(WORK REQUEST) How many lines of these entries include the string "turn"? State the number alone.

[Source data]
━━━━━━━━━━━━━━━━━━━━
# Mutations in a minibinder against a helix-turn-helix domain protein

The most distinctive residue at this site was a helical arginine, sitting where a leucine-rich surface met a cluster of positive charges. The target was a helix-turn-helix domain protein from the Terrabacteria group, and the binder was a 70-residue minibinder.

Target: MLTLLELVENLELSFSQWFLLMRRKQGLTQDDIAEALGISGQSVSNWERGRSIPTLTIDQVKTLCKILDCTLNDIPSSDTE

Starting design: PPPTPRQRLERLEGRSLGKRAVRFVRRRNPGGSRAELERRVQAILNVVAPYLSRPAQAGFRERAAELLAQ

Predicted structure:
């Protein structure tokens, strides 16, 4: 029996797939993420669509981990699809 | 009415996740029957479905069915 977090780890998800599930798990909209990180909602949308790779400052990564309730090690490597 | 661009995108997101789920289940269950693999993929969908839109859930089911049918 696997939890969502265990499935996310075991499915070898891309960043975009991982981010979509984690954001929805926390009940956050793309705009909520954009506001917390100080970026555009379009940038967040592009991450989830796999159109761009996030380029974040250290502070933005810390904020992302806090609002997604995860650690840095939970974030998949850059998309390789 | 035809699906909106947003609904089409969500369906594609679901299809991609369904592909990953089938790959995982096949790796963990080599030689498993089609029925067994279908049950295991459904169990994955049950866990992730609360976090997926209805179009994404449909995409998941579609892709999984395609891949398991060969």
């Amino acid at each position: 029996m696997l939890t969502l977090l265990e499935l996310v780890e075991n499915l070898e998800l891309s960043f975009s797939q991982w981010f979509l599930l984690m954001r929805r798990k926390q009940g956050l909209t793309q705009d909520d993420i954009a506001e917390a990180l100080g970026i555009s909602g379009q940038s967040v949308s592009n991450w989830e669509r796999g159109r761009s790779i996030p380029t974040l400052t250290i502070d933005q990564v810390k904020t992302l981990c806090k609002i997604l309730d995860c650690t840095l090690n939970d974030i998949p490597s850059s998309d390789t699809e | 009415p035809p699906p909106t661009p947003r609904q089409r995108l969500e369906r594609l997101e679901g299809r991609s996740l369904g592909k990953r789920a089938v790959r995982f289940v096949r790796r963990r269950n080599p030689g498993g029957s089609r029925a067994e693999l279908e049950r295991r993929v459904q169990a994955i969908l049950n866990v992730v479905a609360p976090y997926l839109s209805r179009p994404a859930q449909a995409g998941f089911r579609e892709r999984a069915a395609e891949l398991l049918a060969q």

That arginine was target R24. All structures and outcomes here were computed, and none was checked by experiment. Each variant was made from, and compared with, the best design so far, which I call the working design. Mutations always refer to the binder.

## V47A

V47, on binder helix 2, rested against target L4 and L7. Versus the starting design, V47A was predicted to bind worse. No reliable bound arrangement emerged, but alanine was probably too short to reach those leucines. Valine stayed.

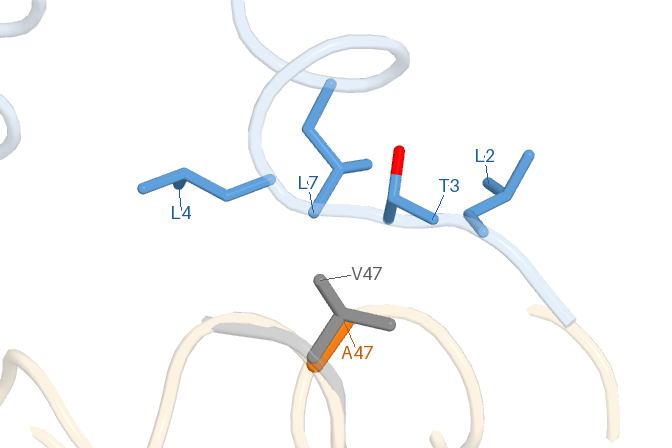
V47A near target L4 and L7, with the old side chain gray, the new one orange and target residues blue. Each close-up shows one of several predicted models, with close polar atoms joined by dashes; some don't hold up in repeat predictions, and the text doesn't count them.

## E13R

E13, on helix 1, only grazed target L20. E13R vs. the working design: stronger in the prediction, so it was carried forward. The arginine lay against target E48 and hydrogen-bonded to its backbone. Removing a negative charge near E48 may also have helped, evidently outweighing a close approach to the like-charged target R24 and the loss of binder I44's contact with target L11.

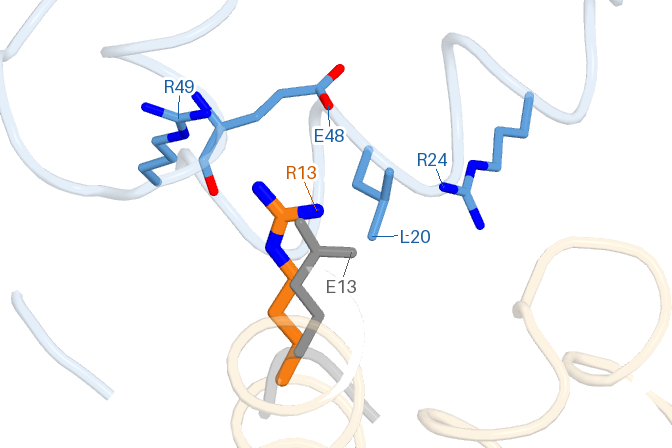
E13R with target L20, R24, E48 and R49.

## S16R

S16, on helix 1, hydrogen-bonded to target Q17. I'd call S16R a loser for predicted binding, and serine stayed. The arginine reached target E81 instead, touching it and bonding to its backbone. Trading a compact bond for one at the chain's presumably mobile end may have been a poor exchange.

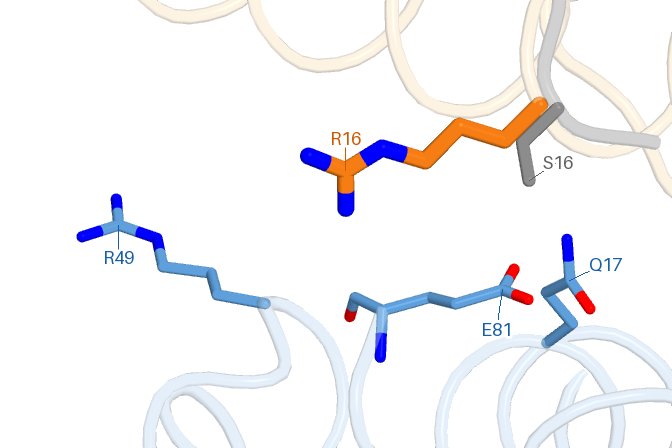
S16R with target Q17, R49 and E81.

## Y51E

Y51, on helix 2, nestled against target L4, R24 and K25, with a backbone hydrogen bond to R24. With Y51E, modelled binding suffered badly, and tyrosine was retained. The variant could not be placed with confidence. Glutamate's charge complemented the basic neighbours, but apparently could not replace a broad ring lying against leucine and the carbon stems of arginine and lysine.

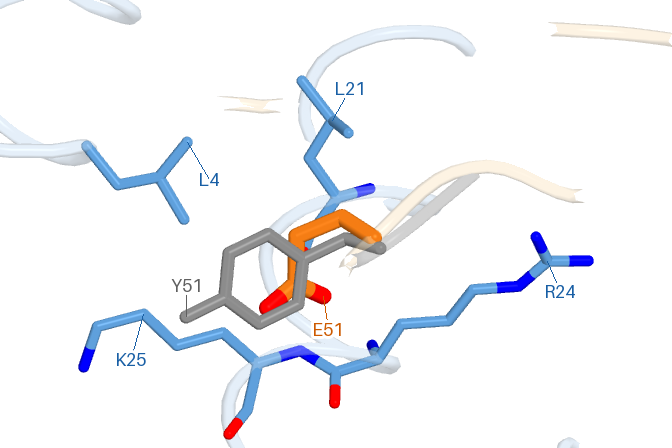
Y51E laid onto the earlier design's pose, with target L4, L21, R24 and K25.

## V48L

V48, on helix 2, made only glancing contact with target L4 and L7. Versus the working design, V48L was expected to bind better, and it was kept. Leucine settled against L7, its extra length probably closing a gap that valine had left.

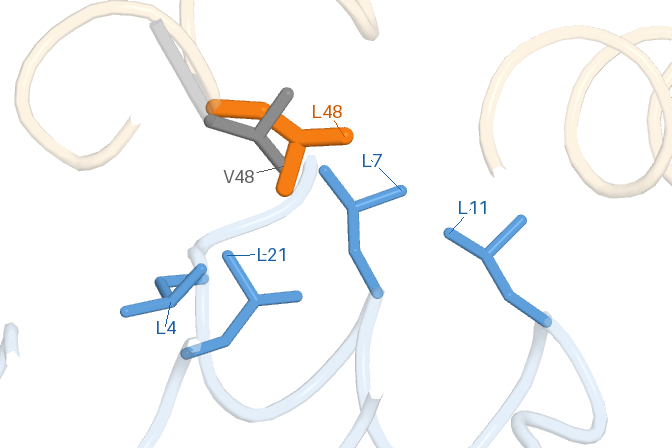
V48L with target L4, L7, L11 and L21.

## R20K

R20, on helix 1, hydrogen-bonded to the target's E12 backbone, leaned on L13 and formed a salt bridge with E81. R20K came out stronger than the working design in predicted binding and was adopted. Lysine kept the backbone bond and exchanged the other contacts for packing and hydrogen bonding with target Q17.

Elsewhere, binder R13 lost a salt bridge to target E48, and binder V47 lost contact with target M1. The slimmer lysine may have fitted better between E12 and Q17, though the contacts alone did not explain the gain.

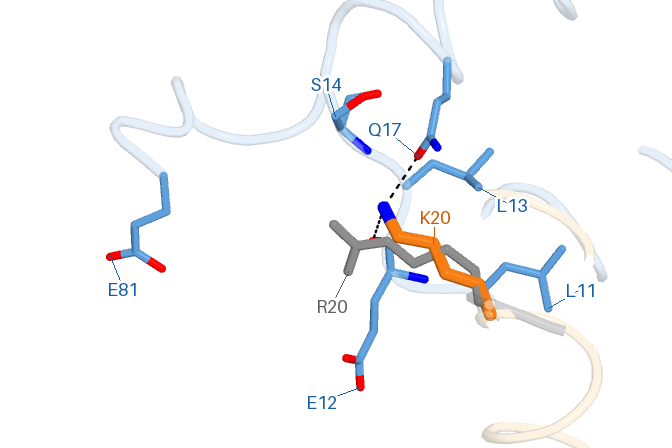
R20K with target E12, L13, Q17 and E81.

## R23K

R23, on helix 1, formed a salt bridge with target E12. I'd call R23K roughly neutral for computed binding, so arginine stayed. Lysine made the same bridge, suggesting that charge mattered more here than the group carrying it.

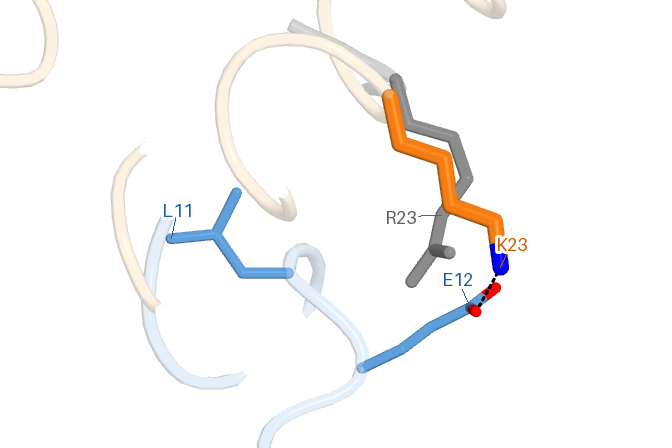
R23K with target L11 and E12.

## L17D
━━━━━━━━━━━━━━━━━━━━
(SOLUTION) 2